Within the records that follow, restate exactly the lines from the line with "N98P beside target Lys18, Lys19 and Thr20." down to the line with "The W32L/W33E/Q97Y variant", including both. Omit the pictures.

## DATA:
• • •

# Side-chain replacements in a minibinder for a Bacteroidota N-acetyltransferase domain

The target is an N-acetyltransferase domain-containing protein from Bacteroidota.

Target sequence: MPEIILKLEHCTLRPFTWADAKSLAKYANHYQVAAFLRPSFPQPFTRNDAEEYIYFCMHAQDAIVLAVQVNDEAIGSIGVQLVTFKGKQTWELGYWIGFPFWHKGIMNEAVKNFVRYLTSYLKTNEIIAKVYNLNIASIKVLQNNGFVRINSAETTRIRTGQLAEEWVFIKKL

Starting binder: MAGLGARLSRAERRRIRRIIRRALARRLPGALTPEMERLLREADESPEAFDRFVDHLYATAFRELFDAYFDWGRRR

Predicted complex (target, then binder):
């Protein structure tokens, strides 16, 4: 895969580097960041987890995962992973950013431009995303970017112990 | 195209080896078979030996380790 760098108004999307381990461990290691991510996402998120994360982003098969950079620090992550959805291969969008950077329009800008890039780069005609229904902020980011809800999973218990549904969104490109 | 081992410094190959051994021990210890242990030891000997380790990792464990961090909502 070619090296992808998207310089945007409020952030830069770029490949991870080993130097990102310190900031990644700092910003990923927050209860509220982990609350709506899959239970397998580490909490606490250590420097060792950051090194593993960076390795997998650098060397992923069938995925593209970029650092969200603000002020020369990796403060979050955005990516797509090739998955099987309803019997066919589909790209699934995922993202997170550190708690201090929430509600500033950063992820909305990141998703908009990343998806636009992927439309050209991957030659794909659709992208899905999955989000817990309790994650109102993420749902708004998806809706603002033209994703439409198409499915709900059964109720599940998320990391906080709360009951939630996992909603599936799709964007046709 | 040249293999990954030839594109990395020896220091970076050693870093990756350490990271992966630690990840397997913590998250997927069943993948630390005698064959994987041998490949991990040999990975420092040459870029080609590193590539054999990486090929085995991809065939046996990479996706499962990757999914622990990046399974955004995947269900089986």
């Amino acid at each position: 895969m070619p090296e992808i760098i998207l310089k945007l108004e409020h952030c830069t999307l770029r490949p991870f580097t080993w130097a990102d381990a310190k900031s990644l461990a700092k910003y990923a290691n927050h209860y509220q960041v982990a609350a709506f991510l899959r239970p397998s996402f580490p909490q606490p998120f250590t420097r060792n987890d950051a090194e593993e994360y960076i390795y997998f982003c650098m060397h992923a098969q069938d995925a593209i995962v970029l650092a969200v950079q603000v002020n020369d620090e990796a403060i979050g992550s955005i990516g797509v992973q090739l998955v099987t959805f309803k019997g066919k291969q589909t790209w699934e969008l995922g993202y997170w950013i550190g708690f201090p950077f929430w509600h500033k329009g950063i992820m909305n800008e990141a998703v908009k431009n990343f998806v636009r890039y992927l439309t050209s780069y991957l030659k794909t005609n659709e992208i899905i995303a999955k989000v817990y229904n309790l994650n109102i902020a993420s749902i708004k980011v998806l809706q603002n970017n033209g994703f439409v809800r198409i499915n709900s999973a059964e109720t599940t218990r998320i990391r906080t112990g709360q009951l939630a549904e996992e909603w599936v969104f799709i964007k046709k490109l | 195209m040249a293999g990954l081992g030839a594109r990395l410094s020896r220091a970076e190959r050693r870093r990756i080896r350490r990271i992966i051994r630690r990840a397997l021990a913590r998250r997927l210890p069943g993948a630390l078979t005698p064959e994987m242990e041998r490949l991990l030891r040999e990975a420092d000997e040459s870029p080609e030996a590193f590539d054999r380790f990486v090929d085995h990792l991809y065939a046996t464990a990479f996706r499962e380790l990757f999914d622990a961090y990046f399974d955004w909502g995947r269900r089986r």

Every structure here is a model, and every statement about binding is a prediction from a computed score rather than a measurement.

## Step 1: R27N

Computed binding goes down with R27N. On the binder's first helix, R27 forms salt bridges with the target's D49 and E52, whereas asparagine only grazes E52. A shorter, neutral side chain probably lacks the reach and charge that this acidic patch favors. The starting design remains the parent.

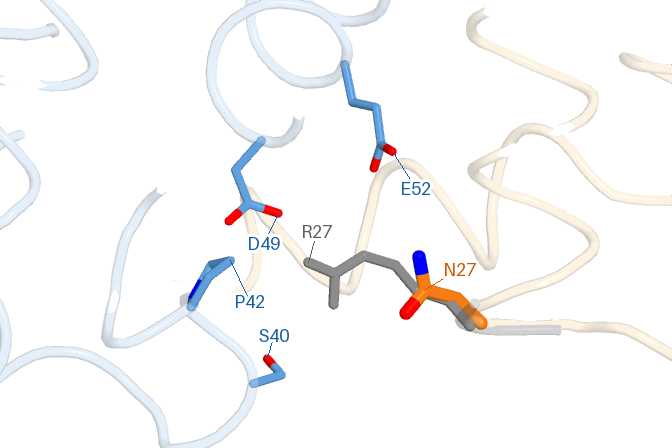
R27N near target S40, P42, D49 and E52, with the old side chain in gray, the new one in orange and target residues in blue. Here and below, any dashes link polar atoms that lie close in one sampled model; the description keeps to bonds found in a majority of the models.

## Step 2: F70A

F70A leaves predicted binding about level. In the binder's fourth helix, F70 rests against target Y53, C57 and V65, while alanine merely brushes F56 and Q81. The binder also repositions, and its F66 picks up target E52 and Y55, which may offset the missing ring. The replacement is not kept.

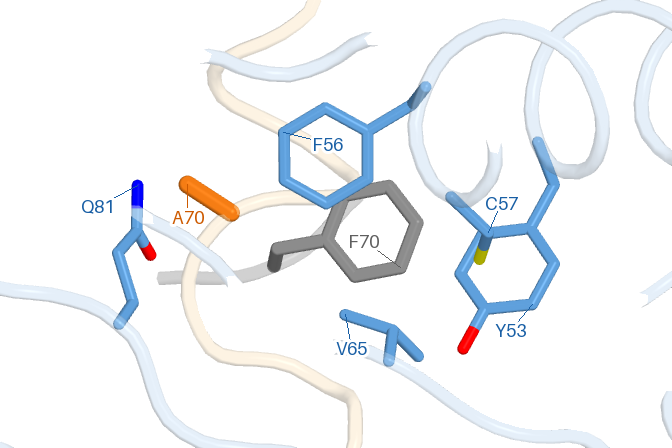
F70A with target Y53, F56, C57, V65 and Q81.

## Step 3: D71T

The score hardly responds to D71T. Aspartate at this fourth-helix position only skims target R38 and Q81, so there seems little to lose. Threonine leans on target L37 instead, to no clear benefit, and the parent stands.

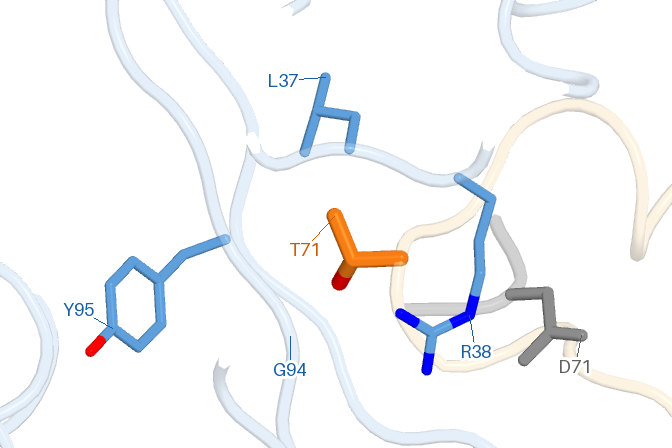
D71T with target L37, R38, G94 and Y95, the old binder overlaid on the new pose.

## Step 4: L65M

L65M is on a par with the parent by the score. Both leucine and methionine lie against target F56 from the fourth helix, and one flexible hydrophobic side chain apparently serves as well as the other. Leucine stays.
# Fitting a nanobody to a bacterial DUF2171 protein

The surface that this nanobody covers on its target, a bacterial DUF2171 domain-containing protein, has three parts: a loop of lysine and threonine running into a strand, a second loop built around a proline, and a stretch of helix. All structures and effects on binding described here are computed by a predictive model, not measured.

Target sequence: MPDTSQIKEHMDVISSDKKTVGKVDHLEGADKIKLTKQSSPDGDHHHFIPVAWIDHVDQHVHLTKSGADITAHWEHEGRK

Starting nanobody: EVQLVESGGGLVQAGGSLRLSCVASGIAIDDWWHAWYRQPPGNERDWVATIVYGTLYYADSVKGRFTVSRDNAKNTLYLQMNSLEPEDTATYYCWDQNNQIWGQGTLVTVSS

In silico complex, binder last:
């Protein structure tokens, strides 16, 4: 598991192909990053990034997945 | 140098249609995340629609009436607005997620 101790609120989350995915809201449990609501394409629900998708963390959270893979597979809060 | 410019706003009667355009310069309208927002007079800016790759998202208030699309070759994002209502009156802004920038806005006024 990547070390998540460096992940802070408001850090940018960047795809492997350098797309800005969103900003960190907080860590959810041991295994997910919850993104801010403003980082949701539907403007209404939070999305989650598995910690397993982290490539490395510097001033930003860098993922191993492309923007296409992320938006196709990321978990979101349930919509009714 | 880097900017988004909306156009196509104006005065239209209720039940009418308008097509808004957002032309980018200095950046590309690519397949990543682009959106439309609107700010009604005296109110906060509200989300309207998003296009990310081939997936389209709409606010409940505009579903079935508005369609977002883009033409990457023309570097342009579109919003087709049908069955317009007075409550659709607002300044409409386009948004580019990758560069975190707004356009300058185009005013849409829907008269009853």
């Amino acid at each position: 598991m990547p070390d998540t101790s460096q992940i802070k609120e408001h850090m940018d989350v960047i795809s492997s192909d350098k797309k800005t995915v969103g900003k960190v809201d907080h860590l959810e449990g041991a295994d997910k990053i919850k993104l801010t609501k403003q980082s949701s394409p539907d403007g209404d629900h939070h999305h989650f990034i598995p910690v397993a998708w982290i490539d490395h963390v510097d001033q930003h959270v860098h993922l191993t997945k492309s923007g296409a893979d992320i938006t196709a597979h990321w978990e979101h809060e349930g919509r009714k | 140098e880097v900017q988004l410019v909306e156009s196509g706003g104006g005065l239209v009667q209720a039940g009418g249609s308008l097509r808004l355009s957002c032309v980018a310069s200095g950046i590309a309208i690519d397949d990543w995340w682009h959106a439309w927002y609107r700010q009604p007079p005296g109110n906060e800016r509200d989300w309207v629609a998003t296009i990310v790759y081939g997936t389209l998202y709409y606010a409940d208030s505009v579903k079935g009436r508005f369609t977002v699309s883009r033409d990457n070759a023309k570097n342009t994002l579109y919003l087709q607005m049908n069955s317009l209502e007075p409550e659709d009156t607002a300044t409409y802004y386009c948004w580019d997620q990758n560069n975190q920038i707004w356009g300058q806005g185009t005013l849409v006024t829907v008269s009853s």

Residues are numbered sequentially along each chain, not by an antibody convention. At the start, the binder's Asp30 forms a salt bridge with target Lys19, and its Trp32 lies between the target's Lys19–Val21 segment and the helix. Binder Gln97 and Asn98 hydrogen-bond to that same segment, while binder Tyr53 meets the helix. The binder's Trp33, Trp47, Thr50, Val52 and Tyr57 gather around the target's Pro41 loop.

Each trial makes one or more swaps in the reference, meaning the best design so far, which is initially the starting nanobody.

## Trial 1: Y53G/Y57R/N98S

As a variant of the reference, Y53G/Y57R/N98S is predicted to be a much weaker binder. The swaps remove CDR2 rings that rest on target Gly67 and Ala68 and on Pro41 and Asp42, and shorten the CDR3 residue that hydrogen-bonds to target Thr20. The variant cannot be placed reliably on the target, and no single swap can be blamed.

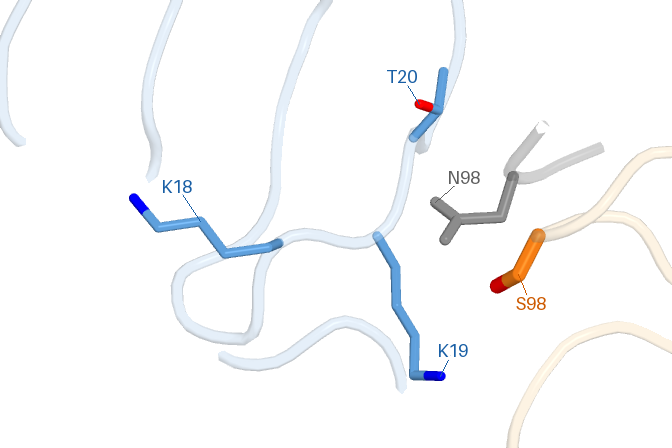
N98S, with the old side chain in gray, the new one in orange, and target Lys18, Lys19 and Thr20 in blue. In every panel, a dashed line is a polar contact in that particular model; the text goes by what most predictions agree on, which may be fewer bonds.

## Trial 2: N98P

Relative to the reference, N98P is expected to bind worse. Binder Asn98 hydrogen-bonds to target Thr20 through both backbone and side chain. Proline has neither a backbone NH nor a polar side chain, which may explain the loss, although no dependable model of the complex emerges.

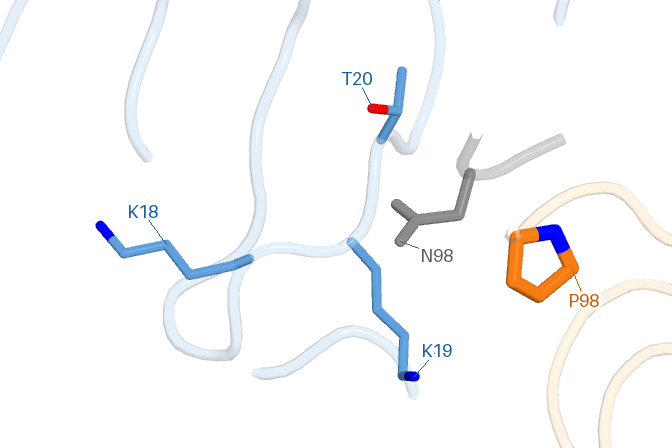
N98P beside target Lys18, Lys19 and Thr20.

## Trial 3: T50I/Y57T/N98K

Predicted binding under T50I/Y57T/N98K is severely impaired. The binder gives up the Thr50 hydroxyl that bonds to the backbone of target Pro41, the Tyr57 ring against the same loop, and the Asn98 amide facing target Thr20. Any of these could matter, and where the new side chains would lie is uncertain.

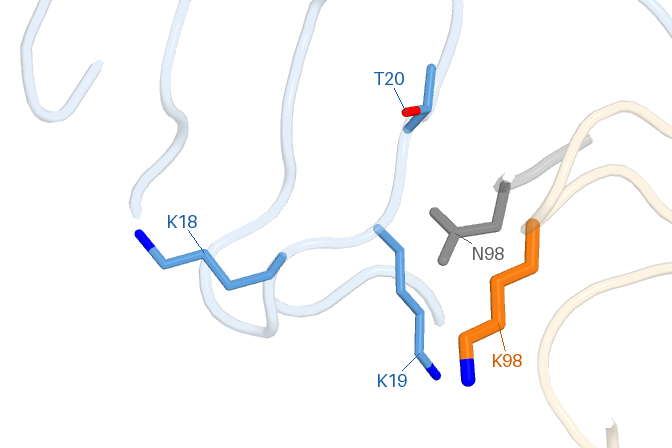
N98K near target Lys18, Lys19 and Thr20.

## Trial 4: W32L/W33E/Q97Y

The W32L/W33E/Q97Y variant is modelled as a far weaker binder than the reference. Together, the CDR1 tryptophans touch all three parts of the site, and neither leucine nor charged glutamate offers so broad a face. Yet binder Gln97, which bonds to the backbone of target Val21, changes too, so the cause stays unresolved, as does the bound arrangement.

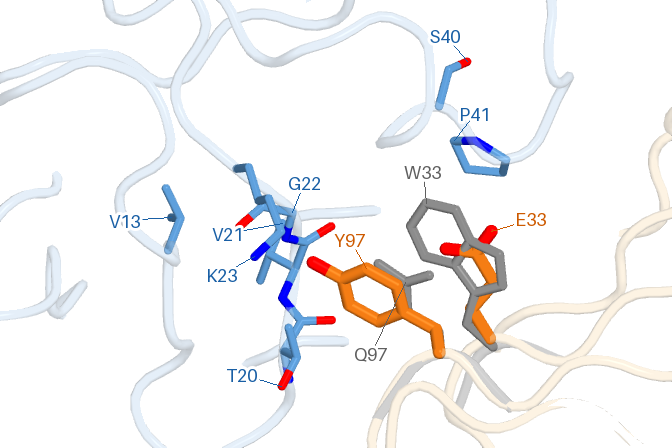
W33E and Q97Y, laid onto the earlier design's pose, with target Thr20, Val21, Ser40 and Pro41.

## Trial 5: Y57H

• • •

## THE ANSWER:
N98P beside target Lys18, Lys19 and Thr20.

## Trial 3: T50I/Y57T/N98K

Predicted binding under T50I/Y57T/N98K is severely impaired. The binder gives up the Thr50 hydroxyl that bonds to the backbone of target Pro41, the Tyr57 ring against the same loop, and the Asn98 amide facing target Thr20. Any of these could matter, and where the new side chains would lie is uncertain.

N98K near target Lys18, Lys19 and Thr20.

## Trial 4: W32L/W33E/Q97Y

The W32L/W33E/Q97Y variant is modelled as a far weaker binder than the reference. Together, the CDR1 tryptophans touch all three parts of the site, and neither leucine nor charged glutamate offers so broad a face. Yet binder Gln97, which bonds to the backbone of target Val21, changes too, so the cause stays unresolved, as does the bound arrangement.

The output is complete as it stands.